此案一出,立刻在舆论界和法学界引发了一场有关刑事诉讼中公平与效率问题以及是否应当在我国引入诉辩交易的讨论。 [1]从内容上看,辩诉交易实际上是控诉方与辩护方进行谈判,被告人通过认罪来换取控诉方在指控罪名方面降低其指控等级,或者在量刑方面建议处以轻刑,从而使法院在定罪量刑方面给予宽容。双方达成的协议,最后由法官确认才是合法有效的。

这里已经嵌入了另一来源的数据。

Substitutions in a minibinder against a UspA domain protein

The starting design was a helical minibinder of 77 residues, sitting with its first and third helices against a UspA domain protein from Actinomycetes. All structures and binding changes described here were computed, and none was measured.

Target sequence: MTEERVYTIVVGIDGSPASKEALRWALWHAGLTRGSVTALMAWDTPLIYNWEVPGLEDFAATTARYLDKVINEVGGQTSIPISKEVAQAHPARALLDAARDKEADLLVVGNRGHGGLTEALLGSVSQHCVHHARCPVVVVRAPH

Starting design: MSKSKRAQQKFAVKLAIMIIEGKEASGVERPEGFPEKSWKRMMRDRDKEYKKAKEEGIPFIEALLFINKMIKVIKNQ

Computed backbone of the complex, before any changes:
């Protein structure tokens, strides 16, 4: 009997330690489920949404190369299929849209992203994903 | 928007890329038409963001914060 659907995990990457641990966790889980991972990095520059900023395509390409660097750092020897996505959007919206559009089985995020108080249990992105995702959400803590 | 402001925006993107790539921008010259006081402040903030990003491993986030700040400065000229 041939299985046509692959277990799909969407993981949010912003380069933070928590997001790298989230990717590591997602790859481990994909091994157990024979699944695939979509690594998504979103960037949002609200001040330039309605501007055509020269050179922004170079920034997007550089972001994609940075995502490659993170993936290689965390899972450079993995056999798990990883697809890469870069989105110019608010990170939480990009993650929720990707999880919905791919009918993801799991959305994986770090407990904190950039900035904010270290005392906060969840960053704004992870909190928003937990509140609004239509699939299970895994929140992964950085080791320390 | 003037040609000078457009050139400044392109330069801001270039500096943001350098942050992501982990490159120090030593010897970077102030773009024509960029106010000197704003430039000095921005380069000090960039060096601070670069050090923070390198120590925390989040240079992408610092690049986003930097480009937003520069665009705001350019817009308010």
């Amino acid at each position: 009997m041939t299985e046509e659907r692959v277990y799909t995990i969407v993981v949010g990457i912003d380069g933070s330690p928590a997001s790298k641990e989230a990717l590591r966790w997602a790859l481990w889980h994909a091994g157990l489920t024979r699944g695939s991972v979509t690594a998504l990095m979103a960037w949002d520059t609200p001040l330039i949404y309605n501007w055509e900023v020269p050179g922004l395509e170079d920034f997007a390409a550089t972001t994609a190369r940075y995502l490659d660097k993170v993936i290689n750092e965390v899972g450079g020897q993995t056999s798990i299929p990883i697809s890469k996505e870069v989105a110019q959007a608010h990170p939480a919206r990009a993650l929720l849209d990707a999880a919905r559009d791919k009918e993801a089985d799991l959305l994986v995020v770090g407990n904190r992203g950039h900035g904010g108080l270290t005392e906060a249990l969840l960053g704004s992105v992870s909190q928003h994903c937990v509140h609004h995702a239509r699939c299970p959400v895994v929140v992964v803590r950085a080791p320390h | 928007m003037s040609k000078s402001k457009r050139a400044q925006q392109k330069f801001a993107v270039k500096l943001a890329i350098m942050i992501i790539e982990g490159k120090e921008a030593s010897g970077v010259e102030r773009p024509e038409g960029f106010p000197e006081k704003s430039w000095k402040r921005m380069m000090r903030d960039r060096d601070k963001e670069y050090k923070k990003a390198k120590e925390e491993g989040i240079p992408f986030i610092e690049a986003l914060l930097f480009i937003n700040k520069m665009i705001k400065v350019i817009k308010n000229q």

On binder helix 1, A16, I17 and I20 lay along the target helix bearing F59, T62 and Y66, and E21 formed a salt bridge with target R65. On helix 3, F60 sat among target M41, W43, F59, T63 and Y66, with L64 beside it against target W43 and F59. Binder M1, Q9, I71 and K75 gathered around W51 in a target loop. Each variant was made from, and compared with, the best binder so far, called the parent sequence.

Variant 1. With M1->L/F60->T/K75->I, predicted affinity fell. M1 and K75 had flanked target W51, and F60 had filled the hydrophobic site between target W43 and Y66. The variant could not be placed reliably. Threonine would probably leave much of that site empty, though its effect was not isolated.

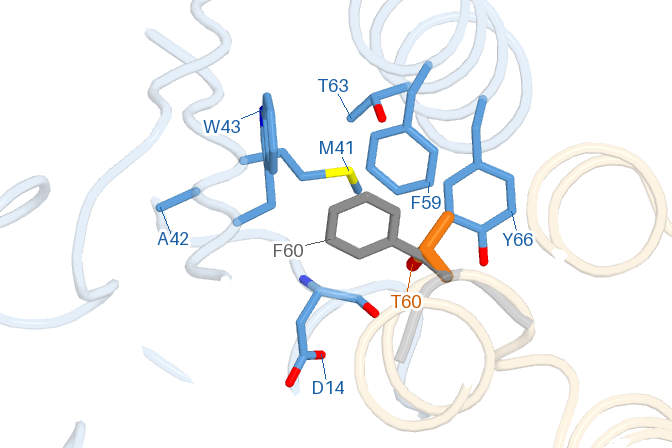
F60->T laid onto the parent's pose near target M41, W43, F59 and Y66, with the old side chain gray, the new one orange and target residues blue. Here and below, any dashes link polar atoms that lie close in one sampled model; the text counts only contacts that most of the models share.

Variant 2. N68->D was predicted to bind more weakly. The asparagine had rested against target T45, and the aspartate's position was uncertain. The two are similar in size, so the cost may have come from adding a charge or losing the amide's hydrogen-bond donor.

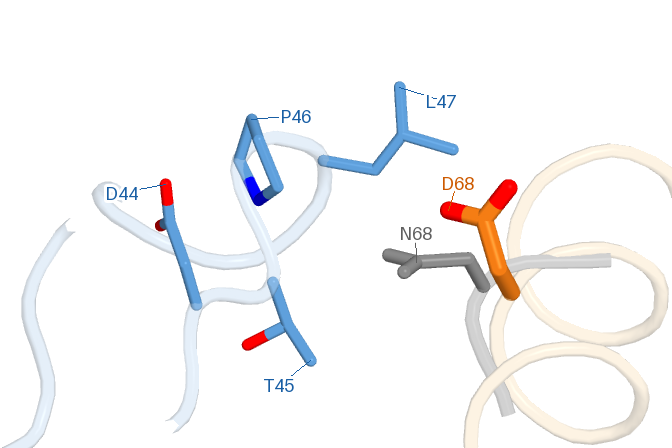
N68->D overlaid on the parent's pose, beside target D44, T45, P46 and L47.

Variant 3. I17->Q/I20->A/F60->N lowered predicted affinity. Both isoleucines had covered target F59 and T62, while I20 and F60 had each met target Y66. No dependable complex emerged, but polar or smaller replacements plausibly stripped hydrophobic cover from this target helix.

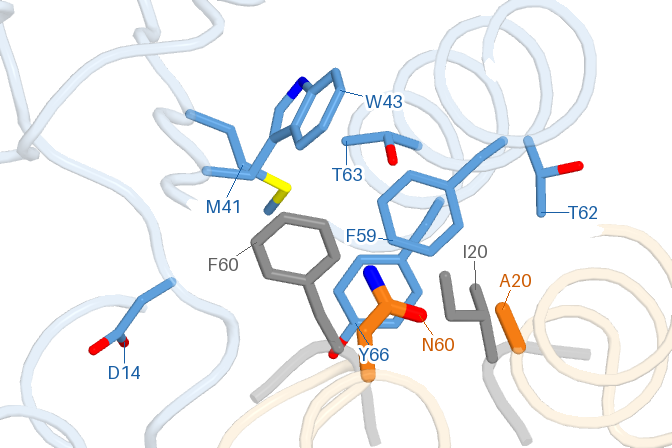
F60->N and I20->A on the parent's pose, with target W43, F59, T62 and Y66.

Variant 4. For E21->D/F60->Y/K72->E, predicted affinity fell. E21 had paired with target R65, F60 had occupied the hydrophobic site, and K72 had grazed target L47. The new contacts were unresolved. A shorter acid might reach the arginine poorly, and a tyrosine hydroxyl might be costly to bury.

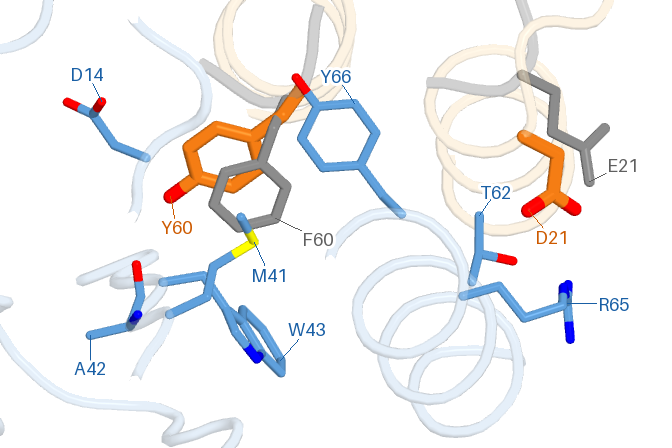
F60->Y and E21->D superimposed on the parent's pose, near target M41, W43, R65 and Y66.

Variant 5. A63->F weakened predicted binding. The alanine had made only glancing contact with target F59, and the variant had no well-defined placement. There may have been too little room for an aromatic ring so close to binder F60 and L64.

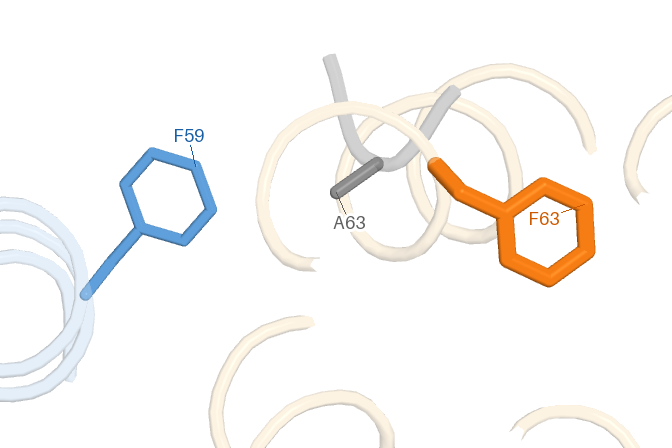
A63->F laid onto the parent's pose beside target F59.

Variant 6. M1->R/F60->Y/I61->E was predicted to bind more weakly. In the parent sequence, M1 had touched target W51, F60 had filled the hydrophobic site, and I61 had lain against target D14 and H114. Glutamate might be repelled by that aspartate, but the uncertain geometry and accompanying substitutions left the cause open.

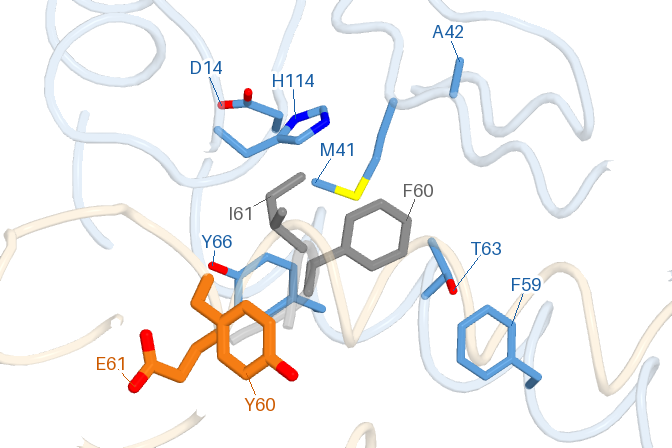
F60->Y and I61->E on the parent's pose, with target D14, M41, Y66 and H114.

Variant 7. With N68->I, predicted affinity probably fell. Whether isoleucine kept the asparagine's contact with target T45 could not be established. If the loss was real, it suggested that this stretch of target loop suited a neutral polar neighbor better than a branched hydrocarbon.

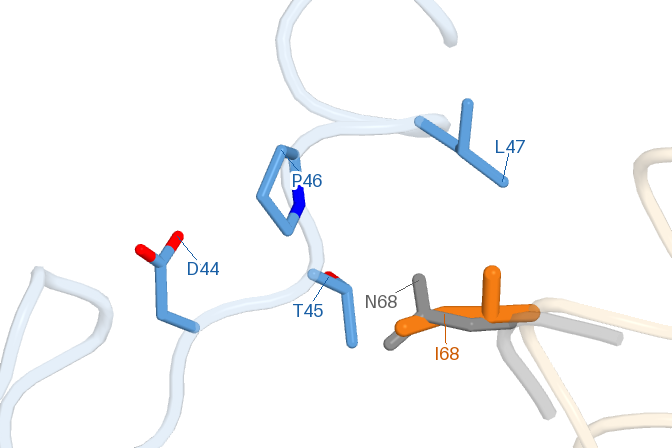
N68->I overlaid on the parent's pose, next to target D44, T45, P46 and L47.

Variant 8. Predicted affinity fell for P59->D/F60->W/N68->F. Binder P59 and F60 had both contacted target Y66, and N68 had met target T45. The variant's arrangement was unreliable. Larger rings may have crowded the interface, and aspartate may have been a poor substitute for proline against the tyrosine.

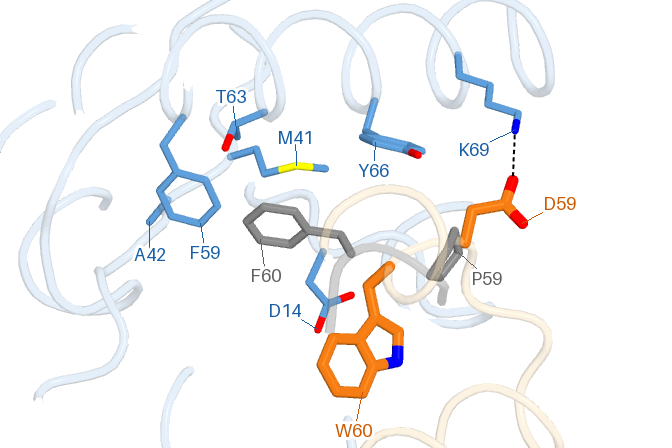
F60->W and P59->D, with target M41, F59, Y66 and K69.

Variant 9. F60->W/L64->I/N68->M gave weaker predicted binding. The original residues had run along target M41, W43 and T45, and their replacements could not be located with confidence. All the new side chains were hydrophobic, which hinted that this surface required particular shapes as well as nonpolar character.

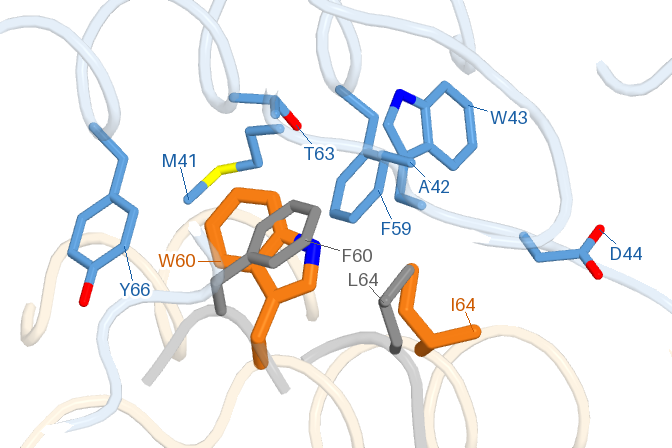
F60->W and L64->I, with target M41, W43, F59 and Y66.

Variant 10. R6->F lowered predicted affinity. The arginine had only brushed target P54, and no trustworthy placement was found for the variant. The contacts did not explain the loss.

赞同者认为:第一,辩诉交易之所以能够存在,而且是在美国这样一个法治高度发达的社会里盛行,肯定有其合理性的一面。美国法院认可它的主要理由是如果废止辩诉交易,都实行陪审团审判的话,则由于正式审判太拖沓,法院会被大量的积案淹没。也就是说进行诉辩交易可以提高效率。第二,如果是案件事实清楚,证据确凿,那么,检察官根本不会考虑和被告人进行交易。事实上,对于一些比较疑难的案件,即使是采用正常的司法审判程序,也未必就能达到绝对的正确无误,也存在着制造冤假错案的可能性。虽然客观真相只有一个,但由于人类现有认知能力的局限性,当它上升到法律程序的层面上时,法律所认定的事实和客观真相之间就可能会出现一定的差距。所以说,绝对的公正在现实社会中是很难做到的。“辩诉交易”的实质是在“绝对公正”无法正常实现的情况下,退而求其次,追求更加现实的“相对公正”。
反对者认为:第一,在我国,辩诉交易的做法目前还没有法律依据,因为它跟众多的现行诉讼制度都是相违背的。首先,按我国刑诉法规定,证明有罪的标准是案件事实清楚,证据确实充分;事实不清,证据不足,
指控的案件不能成立的,按无罪判决。但辩诉交易是只要自己承认有罪,就可以定罪,也不要求查清了,所以它既不符合我们关于有罪的证明标准,也跟我们的“疑罪从无”的原则相违背。另外,按照我国举证责任的规定,公诉方有责任证明被告有罪,但辩诉交易则使公诉方淡化、减轻、推卸了自己的举证责任。第二,现在的司法职业环境、法律职业者的素质都不能适应辩诉交易制度的要求。如果实行辩诉交易,肯定赋予司法职业者更大的自由裁量权。在没有有效的机制制约的情况下,新的腐败难免乘虚而入,必将也会产生像基金黑幕、黑哨事件等所谓的辩诉交易的黑幕。如果权衡利弊后发现一种制度的实行无助于巩固和深化已取得的司法改革成果,那么,即使它再有效率,我们依然要对它说“不”。第三,其实辩诉交易在美国也一直存在争议,原因之一是被害人的利益被忽视了,它实际上是检察官和辩护律师在进行交易,没有将被害人拉入到交易当中去,被害人的愿望通常不能得到体现。
不难发现,争论的焦点是公平与效率的问题。公平与效率是法院审理案件一直坚持的原则。对于公平,我们原来更多的是注重实体上的公平,也就是说追求对罪犯处理的结果一定要是最公正的。对程序上的公平,最开始并不太重视,程序的公平和实体的公平摆的位置并不是平等的。但经过多年的实践,程序公平才得到相当的重视。至于效率问题,“迟到的正义就是非正义”,所以办案要讲究效率。在司法资源有限的情况下,我们要采取各种措施来合理地运用这些资源提高效率。虽然案件呈逐年上升的趋势,法院的压力越来越大,但案件还是按严格程序处理,不该省的程序不能省。